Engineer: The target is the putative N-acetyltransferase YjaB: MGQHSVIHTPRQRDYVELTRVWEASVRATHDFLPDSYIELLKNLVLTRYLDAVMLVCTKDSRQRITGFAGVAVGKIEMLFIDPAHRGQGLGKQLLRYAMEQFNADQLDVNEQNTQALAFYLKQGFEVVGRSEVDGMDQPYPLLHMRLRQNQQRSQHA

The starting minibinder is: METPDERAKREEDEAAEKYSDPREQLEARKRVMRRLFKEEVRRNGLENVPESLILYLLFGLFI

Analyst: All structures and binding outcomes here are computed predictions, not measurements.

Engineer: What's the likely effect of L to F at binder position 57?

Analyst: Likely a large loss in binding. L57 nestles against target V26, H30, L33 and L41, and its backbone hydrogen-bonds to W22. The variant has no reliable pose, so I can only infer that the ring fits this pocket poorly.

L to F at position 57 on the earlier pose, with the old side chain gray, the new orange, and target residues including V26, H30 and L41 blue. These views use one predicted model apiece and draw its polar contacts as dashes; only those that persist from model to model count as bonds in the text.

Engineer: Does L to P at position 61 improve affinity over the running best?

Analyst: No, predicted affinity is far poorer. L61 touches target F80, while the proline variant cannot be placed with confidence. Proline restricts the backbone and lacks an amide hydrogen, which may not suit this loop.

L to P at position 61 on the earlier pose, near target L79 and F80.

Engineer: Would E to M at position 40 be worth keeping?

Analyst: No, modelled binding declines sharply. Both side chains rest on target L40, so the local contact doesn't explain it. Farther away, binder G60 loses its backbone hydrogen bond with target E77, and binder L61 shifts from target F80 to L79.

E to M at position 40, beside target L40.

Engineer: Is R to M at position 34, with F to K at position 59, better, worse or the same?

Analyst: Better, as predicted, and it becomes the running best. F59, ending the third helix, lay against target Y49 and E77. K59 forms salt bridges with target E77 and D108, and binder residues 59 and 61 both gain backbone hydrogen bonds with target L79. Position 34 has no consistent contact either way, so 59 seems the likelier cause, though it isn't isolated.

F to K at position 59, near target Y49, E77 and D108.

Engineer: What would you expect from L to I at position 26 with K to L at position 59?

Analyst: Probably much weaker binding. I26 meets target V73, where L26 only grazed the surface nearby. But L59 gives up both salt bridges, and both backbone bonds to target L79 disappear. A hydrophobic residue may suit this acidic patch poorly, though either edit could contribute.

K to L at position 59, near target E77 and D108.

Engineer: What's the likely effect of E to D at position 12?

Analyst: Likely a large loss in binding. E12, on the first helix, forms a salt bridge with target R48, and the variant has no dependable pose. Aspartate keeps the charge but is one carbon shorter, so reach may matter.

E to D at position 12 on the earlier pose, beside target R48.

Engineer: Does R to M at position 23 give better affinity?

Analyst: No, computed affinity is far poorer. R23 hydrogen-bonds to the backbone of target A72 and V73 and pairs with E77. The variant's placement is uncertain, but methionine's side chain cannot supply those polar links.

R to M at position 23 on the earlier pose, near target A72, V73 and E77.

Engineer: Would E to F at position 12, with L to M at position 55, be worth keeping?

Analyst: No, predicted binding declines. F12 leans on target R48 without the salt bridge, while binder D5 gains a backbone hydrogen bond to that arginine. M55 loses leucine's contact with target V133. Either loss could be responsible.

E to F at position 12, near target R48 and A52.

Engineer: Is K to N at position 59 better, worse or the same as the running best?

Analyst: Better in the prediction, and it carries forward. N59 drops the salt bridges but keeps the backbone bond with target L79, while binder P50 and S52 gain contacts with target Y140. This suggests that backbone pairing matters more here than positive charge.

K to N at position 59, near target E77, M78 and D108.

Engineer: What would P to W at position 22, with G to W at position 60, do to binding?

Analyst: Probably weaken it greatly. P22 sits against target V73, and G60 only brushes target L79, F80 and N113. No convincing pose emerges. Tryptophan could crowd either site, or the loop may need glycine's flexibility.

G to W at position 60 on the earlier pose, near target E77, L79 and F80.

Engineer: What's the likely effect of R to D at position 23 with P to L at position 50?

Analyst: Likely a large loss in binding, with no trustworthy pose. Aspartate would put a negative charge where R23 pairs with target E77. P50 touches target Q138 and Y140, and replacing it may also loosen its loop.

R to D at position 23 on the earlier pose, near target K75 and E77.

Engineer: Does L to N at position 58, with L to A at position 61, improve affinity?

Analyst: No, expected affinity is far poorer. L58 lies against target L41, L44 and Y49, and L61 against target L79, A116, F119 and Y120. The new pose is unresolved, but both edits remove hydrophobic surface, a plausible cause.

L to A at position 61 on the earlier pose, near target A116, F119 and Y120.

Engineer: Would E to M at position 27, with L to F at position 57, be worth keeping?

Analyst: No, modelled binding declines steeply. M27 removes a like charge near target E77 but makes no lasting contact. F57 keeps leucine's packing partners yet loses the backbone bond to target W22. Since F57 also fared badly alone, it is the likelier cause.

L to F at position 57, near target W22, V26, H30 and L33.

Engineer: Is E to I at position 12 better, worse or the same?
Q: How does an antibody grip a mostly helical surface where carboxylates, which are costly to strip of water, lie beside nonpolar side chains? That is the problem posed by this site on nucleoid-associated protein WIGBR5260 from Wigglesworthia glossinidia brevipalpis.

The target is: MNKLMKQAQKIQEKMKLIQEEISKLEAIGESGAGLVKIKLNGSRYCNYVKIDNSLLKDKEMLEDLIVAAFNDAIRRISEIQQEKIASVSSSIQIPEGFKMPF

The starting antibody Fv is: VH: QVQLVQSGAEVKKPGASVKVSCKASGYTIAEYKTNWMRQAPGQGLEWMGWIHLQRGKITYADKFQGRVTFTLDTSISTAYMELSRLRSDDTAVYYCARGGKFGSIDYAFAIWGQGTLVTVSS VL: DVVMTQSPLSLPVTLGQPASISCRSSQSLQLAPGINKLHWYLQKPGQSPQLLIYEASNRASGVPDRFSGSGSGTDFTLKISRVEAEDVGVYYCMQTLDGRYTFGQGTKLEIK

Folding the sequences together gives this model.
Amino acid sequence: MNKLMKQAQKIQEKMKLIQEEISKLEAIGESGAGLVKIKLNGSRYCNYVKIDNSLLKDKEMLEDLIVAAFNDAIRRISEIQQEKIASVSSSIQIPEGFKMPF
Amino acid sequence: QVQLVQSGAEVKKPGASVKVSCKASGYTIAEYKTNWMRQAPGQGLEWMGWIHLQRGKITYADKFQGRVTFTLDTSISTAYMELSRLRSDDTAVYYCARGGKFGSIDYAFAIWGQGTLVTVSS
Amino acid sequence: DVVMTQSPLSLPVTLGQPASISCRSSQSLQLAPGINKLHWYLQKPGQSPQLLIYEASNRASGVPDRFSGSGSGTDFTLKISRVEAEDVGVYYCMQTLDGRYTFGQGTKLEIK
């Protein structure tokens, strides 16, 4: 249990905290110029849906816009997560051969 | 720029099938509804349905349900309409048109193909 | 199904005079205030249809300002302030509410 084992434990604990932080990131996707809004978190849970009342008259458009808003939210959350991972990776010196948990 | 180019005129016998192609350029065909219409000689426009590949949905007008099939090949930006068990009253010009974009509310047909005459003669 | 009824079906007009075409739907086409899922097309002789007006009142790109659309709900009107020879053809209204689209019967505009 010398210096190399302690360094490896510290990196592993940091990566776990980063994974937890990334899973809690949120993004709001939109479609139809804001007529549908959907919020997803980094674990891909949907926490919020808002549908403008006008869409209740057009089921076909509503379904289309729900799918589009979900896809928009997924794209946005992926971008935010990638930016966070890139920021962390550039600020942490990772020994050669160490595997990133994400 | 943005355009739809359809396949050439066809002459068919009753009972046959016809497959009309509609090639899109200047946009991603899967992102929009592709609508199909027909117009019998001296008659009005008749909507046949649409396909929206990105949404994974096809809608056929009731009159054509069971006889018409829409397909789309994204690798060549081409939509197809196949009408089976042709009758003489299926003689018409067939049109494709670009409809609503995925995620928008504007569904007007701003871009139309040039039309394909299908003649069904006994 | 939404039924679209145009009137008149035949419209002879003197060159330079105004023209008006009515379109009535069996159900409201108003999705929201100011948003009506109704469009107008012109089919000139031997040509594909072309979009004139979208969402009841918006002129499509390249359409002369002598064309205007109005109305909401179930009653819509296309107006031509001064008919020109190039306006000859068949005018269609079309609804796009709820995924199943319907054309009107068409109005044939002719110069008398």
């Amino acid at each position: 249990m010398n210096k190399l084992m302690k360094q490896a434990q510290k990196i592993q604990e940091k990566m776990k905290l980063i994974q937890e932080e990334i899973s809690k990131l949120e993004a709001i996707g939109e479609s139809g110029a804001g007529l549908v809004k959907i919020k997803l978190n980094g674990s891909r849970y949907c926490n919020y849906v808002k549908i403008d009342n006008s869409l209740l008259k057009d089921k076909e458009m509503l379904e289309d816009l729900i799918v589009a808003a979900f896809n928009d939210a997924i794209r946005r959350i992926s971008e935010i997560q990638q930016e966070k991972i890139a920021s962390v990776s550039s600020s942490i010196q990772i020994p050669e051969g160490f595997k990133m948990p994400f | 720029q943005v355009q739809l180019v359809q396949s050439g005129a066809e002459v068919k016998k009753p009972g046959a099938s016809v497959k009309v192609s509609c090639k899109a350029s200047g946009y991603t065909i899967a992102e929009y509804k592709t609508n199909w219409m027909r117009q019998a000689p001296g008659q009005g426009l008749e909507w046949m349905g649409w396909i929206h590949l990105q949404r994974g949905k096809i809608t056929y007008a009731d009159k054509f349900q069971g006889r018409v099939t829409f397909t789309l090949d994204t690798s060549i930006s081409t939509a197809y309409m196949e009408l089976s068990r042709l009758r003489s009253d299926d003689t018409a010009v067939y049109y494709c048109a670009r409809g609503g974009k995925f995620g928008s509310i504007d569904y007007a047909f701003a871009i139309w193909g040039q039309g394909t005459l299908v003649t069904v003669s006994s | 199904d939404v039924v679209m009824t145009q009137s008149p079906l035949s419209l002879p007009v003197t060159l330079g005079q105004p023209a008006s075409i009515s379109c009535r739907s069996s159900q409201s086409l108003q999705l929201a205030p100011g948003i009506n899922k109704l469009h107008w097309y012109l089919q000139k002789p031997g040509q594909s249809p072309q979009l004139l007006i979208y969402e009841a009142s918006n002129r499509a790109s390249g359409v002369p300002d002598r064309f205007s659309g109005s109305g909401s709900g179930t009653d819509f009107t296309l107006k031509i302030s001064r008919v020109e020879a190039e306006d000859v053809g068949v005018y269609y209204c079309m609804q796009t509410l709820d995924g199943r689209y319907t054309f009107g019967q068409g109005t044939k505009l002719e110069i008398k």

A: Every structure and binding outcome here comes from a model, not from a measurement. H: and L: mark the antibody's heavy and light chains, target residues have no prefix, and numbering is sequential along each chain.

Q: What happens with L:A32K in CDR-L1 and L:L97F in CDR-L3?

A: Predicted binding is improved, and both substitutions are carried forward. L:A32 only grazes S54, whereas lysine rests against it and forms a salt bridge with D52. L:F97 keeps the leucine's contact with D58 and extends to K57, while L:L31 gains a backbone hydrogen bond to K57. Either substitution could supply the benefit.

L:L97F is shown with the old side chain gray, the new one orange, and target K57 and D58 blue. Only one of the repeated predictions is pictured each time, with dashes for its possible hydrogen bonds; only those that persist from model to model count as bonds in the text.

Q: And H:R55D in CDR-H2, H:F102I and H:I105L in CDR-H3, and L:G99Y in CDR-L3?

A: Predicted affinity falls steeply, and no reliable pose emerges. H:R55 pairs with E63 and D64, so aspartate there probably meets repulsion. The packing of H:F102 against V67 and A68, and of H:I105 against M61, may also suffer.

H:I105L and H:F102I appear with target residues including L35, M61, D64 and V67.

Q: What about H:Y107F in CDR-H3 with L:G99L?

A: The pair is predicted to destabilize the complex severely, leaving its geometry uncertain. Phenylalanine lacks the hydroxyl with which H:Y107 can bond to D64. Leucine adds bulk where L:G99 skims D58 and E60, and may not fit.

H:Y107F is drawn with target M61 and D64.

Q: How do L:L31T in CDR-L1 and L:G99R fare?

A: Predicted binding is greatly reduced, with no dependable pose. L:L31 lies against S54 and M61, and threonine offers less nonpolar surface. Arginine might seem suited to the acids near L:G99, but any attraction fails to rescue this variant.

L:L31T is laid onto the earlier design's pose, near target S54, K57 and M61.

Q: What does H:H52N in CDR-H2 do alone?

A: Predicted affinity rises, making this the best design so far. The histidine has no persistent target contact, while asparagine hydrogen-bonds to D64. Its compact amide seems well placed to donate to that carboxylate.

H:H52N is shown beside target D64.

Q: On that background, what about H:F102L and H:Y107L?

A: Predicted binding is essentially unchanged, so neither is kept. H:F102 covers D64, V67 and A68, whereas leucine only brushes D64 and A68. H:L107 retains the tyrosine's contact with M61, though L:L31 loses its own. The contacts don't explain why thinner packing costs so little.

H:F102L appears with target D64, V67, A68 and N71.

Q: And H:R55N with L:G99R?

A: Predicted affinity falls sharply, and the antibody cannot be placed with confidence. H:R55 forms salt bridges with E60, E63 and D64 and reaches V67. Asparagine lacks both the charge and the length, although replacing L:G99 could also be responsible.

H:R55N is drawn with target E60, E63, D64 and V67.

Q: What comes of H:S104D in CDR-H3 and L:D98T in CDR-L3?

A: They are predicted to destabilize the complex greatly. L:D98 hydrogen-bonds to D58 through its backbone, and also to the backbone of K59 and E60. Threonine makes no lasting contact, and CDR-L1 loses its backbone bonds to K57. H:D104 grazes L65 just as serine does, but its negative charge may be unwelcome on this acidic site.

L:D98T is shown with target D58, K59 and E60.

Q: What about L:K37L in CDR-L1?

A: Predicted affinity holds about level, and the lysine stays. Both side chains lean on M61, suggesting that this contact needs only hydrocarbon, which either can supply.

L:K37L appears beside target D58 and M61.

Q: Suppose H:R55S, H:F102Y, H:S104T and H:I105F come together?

- [What the exercise asks]:
Extract the lines of the preceding material that run from the line with "L to F at position 57 on" through the line with "Engineer: Is R", inclusive, reproducing them exactly and adding nothing.

- [Result of the exercise]:
L to F at position 57 on the earlier pose, with the old side chain gray, the new orange, and target residues including V26, H30 and L41 blue. These views use one predicted model apiece and draw its polar contacts as dashes; only those that persist from model to model count as bonds in the text.

Engineer: Does L to P at position 61 improve affinity over the running best?

Analyst: No, predicted affinity is far poorer. L61 touches target F80, while the proline variant cannot be placed with confidence. Proline restricts the backbone and lacks an amide hydrogen, which may not suit this loop.

L to P at position 61 on the earlier pose, near target L79 and F80.

Engineer: Would E to M at position 40 be worth keeping?

Analyst: No, modelled binding declines sharply. Both side chains rest on target L40, so the local contact doesn't explain it. Farther away, binder G60 loses its backbone hydrogen bond with target E77, and binder L61 shifts from target F80 to L79.

E to M at position 40, beside target L40.

Engineer: Is R to M at position 34, with F to K at position 59, better, worse or the same?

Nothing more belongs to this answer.